Which of the data and strategy tools developed by the World Resources Institute are particularly suited for identifying and addressing environmental risks that pose a threat to maintaining a clean and sustainable environment in Asia?
Turning information into action is at the heart of WRI, and our tools are used in Asia and around the world.
These are some of them:
- The Aqueduct Water Risk Atlas allows companies, investors, and others to see where their facilities are likely facing, or could face, increasing water-related risks. It maps 12 indicators of water risk, from the watershed scale to the country or river basin scale, which is immensely valuable for those seeking to prioritize time and resources when managing facilities and supply chains. WRI did an analysis last year, for example, which showed where proposed coal plants in China overlap with areas of high water stress, suggesting important policy considerations to manage demands for water and energy.
- Global Forest Watch, which launched earlier this year together with more than 40 partners, literally puts forest risks on the map. WRI’s president, Andrew Steer recently co-wrote an Op-Ed with Paul Bulcke, the CEO of Nestle, explaining how this tool and the commitments from business leaders in the Consumer Goods Forum have the potential to halt deforestation. With this tool, organisations can use near-real time satellite images to monitor forest areas and ensure that production of palm oil, soy, beef and paper pulp, for example, are not driving further destruction of forests around the world.
- WRI’s Climate Analysis Indicators Tool, or CAIT 2.0, provides free online access to comprehensive greenhouse gas emissions data sets, as well as other climate-relevant data, to enable analysis and communication on a wide range of climate-related data questions.
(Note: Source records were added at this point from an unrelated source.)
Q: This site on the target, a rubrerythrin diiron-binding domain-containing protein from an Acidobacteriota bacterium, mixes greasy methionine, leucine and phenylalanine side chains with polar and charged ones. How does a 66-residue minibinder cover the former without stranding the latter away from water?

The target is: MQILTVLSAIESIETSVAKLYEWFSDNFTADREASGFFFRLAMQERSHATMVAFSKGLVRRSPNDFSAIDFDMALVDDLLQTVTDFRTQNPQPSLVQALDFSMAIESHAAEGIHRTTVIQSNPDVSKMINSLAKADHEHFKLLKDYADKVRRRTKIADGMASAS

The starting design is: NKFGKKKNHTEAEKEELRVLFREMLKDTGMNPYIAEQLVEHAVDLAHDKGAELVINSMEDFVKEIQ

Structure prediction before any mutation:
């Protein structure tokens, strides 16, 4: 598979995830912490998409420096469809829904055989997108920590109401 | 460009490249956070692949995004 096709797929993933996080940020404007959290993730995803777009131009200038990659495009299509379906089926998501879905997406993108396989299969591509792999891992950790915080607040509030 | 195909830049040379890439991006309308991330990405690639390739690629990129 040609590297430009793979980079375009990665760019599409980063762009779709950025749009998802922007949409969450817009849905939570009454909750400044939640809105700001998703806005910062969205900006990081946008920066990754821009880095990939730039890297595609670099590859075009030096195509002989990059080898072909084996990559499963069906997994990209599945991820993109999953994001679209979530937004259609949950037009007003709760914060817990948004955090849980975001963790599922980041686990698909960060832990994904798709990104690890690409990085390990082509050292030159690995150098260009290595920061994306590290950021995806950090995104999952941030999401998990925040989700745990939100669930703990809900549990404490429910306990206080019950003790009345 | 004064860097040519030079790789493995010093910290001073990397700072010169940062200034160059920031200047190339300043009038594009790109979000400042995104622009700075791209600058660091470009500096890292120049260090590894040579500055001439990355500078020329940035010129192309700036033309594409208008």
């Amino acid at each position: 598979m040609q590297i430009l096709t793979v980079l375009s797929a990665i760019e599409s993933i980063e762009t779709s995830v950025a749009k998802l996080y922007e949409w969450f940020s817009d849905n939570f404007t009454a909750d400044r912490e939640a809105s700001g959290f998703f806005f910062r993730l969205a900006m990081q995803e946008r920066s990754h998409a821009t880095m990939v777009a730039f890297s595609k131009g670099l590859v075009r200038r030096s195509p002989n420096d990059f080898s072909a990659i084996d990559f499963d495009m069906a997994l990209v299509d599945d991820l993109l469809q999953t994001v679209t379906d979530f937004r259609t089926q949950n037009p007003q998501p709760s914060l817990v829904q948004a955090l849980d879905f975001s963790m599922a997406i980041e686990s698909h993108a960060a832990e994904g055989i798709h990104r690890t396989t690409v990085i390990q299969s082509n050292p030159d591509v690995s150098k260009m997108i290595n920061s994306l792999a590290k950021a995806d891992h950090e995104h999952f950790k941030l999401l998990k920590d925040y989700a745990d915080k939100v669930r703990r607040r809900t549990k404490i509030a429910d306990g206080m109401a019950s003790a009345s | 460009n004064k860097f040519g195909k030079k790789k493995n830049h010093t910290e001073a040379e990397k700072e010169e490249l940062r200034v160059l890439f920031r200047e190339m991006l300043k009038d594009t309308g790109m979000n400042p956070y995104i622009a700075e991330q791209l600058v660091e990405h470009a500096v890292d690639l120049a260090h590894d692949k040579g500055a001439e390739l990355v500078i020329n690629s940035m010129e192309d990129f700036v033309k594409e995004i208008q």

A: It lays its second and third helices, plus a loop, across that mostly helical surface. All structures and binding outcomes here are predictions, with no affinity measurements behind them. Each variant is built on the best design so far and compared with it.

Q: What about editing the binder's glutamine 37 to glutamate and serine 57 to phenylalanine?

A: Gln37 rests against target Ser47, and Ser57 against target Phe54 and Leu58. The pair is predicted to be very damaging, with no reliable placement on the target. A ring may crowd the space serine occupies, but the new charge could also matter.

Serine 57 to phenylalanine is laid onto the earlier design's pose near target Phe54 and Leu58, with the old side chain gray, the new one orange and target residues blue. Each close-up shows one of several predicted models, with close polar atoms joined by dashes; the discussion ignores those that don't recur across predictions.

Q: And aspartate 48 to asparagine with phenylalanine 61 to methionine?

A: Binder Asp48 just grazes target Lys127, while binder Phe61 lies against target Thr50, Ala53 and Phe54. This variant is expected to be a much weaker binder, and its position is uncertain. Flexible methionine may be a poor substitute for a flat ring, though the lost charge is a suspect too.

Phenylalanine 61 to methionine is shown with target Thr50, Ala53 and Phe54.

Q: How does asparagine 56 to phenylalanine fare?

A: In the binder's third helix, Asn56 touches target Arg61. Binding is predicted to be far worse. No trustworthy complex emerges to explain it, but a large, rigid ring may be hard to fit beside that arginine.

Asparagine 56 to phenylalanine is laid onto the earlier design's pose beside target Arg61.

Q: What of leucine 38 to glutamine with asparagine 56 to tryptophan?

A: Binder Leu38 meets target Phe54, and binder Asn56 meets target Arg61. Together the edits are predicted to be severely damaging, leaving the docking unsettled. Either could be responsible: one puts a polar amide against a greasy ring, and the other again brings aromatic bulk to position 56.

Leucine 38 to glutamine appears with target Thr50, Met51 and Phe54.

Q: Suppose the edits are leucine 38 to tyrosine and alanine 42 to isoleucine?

It includes a full six-gas, multi-sector, internationally comparable emissions data set for 186 countries and all U.S. states. Through its powerful yet simple and easy-to-use online interface, CAIT 2.0 allows users to view and compare GHG emissions by country or U.S. state, and to create clear and simple data visualizations from both a desktop computer and a mobile device.
- The Greenhouse Gas Protocol is the most widely used international accounting tool for government and business leaders to understand, quantify, and manage greenhouse gas emissions. The Greenhouse Gas Protocol, a decade-long partnership between the World Resources Institute and the World Business Council for Sustainable Development, works with businesses, governments, and environmental groups around the world to build a new generation of credible and effective programs for tackling climate change.
- BRTdata.org is a platform for visualizing the growth, impact, and diversity of the global bus rapid transit (BRT) industry. BRT is a network of high quality, advanced buses running on dedicated lanes united by a strong brand and attention to user experience. EMBARQ analysis shows that BRT cuts down travel times, improves traffic safety, and reduces greenhouse gas and local air pollutant emissions, all of which create more sustainable, livable cities. BRTdata.org is designed for city leaders and transport experts, giving them access to current, reliable data on BRT in order to improve and expand sustainable transport systems worldwide.